• Work instruction:
Line by line, restate the material word for word, omitting any image.

• Records for the task:
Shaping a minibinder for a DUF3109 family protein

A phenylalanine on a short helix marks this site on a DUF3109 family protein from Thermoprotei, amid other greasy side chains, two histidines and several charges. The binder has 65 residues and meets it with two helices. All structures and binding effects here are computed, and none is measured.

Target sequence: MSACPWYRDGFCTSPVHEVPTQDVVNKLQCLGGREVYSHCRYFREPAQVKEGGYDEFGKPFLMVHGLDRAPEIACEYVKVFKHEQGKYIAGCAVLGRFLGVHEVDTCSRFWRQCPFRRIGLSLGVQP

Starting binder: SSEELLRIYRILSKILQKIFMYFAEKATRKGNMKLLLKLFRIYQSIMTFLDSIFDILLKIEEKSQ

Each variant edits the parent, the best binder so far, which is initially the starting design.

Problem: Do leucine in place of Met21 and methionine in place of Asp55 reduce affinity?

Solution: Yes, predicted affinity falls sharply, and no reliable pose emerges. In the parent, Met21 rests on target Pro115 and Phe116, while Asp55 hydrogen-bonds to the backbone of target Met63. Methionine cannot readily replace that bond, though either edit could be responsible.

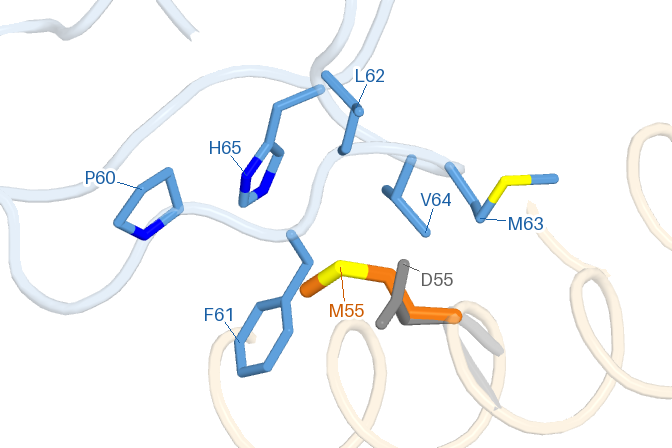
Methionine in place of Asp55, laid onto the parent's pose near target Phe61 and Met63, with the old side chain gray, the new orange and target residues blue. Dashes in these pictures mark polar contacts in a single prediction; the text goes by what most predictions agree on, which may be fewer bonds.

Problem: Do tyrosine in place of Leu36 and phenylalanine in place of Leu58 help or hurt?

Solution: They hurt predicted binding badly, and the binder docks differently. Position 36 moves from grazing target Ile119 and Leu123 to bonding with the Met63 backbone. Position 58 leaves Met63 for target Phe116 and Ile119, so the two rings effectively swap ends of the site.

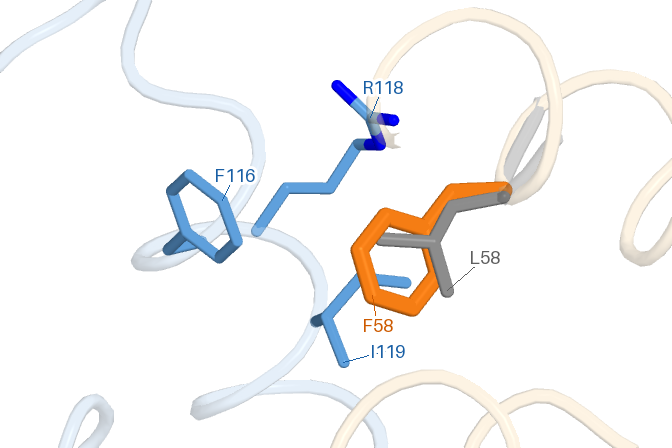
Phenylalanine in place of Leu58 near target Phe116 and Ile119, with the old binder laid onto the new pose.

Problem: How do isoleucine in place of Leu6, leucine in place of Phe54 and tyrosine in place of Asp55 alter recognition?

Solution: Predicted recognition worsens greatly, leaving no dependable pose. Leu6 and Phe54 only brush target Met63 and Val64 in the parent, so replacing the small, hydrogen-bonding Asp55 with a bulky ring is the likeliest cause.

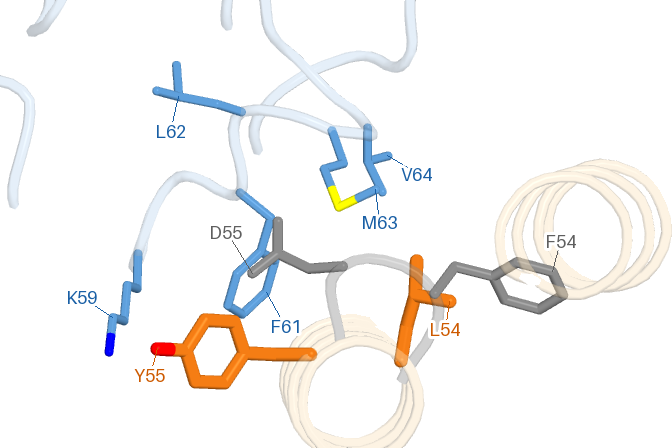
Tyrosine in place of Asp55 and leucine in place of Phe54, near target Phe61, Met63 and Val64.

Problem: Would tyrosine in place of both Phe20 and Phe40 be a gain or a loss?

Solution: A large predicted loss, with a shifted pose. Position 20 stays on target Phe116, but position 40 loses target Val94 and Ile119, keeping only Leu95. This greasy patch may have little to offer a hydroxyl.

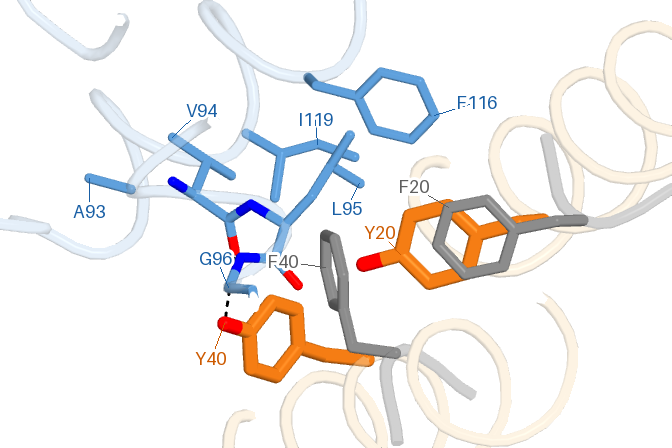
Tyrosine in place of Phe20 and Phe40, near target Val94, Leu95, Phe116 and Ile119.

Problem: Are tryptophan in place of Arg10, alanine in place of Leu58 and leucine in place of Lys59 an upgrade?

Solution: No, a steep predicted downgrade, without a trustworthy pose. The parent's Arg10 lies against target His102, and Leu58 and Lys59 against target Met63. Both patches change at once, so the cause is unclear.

• Response to this task:
Shaping a minibinder for a DUF3109 family protein

A phenylalanine on a short helix marks this site on a DUF3109 family protein from Thermoprotei, amid other greasy side chains, two histidines and several charges. The binder has 65 residues and meets it with two helices. All structures and binding effects here are computed, and none is measured.

Target sequence: MSACPWYRDGFCTSPVHEVPTQDVVNKLQCLGGREVYSHCRYFREPAQVKEGGYDEFGKPFLMVHGLDRAPEIACEYVKVFKHEQGKYIAGCAVLGRFLGVHEVDTCSRFWRQCPFRRIGLSLGVQP

Starting binder: SSEELLRIYRILSKILQKIFMYFAEKATRKGNMKLLLKLFRIYQSIMTFLDSIFDILLKIEEKSQ

Each variant edits the parent, the best binder so far, which is initially the starting design.

Problem: Do leucine in place of Met21 and methionine in place of Asp55 reduce affinity?

Solution: Yes, predicted affinity falls sharply, and no reliable pose emerges. In the parent, Met21 rests on target Pro115 and Phe116, while Asp55 hydrogen-bonds to the backbone of target Met63. Methionine cannot readily replace that bond, though either edit could be responsible.

Methionine in place of Asp55, laid onto the parent's pose near target Phe61 and Met63, with the old side chain gray, the new orange and target residues blue. Dashes in these pictures mark polar contacts in a single prediction; the text goes by what most predictions agree on, which may be fewer bonds.

Problem: Do tyrosine in place of Leu36 and phenylalanine in place of Leu58 help or hurt?

Solution: They hurt predicted binding badly, and the binder docks differently. Position 36 moves from grazing target Ile119 and Leu123 to bonding with the Met63 backbone. Position 58 leaves Met63 for target Phe116 and Ile119, so the two rings effectively swap ends of the site.

Phenylalanine in place of Leu58 near target Phe116 and Ile119, with the old binder laid onto the new pose.

Problem: How do isoleucine in place of Leu6, leucine in place of Phe54 and tyrosine in place of Asp55 alter recognition?

Solution: Predicted recognition worsens greatly, leaving no dependable pose. Leu6 and Phe54 only brush target Met63 and Val64 in the parent, so replacing the small, hydrogen-bonding Asp55 with a bulky ring is the likeliest cause.

Tyrosine in place of Asp55 and leucine in place of Phe54, near target Phe61, Met63 and Val64.

Problem: Would tyrosine in place of both Phe20 and Phe40 be a gain or a loss?

Solution: A large predicted loss, with a shifted pose. Position 20 stays on target Phe116, but position 40 loses target Val94 and Ile119, keeping only Leu95. This greasy patch may have little to offer a hydroxyl.

Tyrosine in place of Phe20 and Phe40, near target Val94, Leu95, Phe116 and Ile119.

Problem: Are tryptophan in place of Arg10, alanine in place of Leu58 and leucine in place of Lys59 an upgrade?

Solution: No, a steep predicted downgrade, without a trustworthy pose. The parent's Arg10 lies against target His102, and Leu58 and Lys59 against target Met63. Both patches change at once, so the cause is unclear.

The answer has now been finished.